Directions:
Look through the data below. Show each line where the string "loop" occurs.

***** Records supplied *****

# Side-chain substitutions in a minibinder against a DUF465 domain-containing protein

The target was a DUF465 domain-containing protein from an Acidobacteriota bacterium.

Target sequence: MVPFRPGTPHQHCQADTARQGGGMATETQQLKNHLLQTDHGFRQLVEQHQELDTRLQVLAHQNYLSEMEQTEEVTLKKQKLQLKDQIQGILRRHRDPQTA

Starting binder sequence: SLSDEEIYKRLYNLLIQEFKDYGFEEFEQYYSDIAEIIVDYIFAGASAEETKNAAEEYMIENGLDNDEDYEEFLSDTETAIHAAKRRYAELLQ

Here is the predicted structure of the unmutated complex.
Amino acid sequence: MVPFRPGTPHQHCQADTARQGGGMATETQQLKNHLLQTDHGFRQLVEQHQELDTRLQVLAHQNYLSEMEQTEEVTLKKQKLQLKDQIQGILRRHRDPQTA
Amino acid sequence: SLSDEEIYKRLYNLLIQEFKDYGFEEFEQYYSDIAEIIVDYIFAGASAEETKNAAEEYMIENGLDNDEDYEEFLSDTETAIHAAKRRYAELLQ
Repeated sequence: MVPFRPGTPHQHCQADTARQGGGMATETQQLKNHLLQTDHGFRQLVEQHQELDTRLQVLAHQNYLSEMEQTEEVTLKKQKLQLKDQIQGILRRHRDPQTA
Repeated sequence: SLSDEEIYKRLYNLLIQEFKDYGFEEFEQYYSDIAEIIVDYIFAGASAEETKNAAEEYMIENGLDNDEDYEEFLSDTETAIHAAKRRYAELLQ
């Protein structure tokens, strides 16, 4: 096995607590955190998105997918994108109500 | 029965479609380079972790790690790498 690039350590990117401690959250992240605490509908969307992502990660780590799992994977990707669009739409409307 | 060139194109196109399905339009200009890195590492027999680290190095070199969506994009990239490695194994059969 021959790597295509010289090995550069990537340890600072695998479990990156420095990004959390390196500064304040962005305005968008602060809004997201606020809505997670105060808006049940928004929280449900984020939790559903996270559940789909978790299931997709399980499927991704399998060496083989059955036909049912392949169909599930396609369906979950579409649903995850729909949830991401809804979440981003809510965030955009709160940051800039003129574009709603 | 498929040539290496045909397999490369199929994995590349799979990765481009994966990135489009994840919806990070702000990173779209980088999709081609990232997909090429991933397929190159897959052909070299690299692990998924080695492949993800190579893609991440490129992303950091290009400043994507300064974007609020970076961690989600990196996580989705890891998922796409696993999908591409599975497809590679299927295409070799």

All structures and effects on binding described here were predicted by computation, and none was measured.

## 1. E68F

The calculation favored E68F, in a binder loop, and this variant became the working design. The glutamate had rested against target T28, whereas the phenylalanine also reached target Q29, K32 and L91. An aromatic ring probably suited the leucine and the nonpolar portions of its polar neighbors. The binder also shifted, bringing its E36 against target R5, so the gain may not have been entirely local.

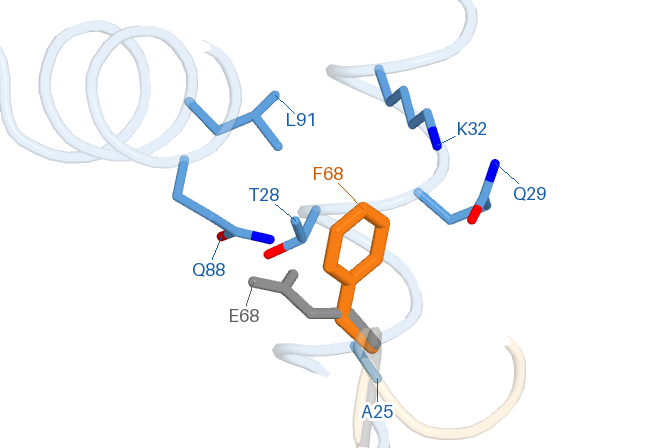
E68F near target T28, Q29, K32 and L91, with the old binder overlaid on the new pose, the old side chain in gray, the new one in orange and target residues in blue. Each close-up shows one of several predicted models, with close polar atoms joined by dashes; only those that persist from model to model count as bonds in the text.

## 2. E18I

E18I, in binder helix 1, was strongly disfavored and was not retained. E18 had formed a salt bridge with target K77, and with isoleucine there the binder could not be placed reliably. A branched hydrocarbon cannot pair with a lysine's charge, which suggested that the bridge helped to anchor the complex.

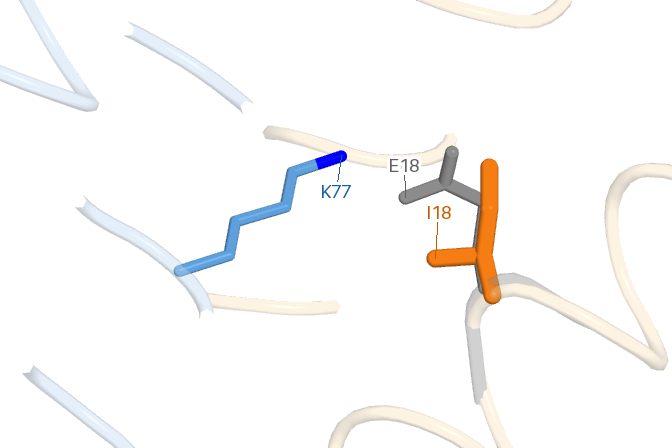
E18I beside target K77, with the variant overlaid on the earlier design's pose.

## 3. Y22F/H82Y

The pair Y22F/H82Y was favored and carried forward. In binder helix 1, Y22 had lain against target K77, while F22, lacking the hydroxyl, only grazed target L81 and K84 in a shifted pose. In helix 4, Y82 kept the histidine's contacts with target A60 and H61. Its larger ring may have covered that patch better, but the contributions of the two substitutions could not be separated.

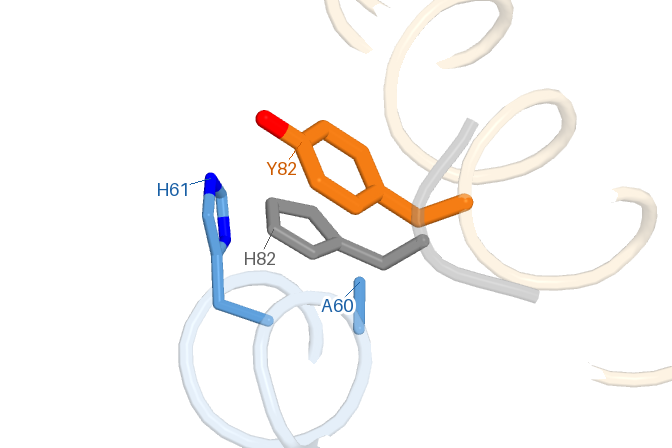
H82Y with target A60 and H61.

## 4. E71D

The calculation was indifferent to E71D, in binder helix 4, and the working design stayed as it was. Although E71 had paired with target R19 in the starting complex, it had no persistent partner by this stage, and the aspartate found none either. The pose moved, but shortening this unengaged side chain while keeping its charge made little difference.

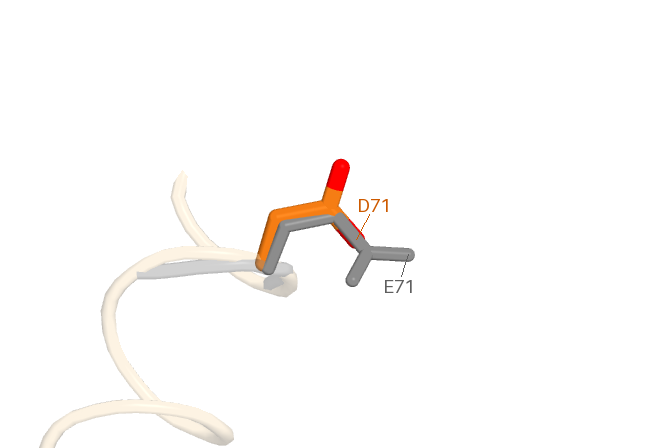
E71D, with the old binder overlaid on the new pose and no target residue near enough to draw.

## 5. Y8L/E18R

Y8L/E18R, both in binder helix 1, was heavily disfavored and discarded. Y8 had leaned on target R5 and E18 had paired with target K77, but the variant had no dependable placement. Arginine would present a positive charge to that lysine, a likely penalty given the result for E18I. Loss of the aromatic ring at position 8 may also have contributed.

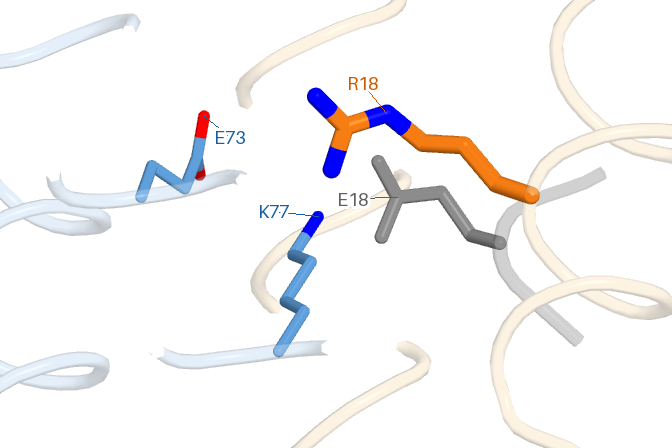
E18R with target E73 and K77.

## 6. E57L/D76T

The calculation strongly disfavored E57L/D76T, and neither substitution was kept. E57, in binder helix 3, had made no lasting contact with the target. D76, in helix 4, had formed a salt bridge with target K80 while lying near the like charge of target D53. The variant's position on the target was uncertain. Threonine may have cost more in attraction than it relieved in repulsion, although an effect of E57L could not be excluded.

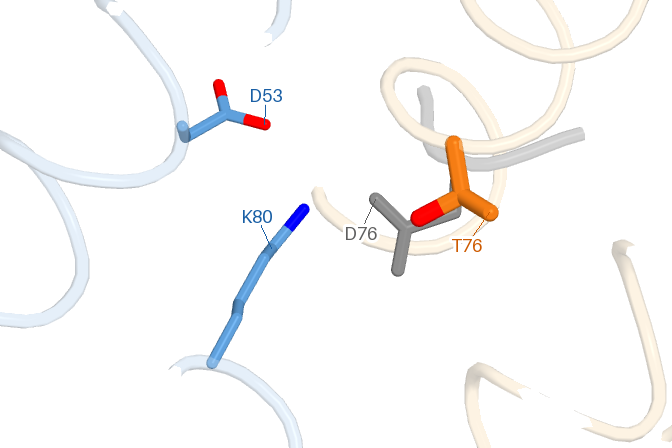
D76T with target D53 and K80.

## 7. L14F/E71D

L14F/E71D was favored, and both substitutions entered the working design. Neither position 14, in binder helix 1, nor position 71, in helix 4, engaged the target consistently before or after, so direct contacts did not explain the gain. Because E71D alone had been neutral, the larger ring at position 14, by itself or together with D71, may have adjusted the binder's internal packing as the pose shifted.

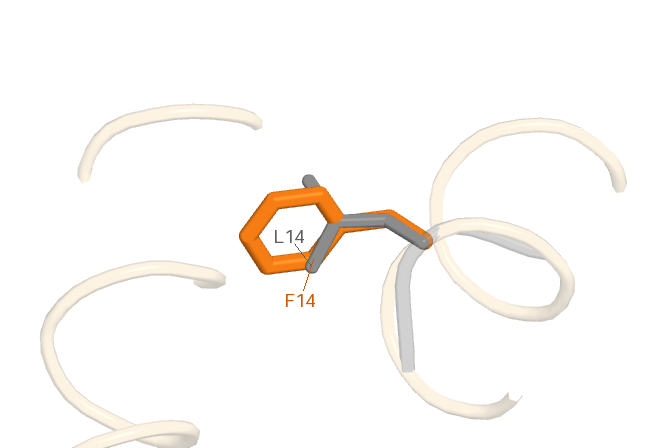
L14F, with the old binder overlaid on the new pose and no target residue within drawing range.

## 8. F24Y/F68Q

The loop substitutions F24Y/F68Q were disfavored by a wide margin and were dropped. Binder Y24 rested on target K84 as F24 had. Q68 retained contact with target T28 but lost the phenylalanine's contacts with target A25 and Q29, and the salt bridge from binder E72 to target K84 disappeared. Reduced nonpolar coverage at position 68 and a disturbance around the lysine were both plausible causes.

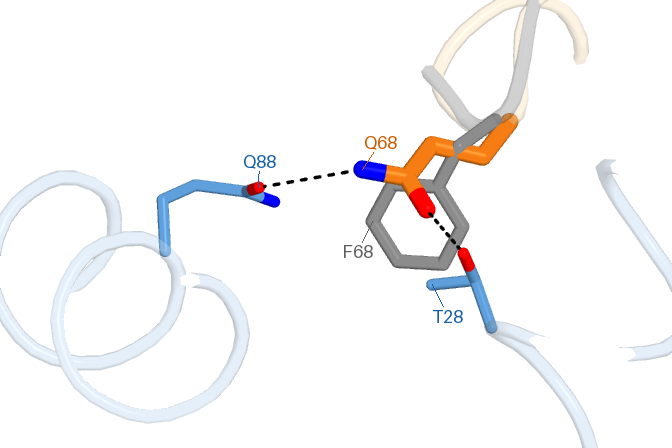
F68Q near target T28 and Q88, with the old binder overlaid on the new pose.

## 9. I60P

*****

Exercise result:
The calculation favored E68F, in a binder loop, and this variant became the working design. The glutamate had rested against target T28, whereas the phenylalanine also reached target Q29, K32 and L91. An aromatic ring probably suited the leucine and the nonpolar portions of its polar neighbors. The binder also shifted, bringing its E36 against target R5, so the gain may not have been entirely local.
The loop substitutions F24Y/F68Q were disfavored by a wide margin and were dropped. Binder Y24 rested on target K84 as F24 had. Q68 retained contact with target T28 but lost the phenylalanine's contacts with target A25 and Q29, and the salt bridge from binder E72 to target K84 disappeared. Reduced nonpolar coverage at position 68 and a disturbance around the lysine were both plausible causes.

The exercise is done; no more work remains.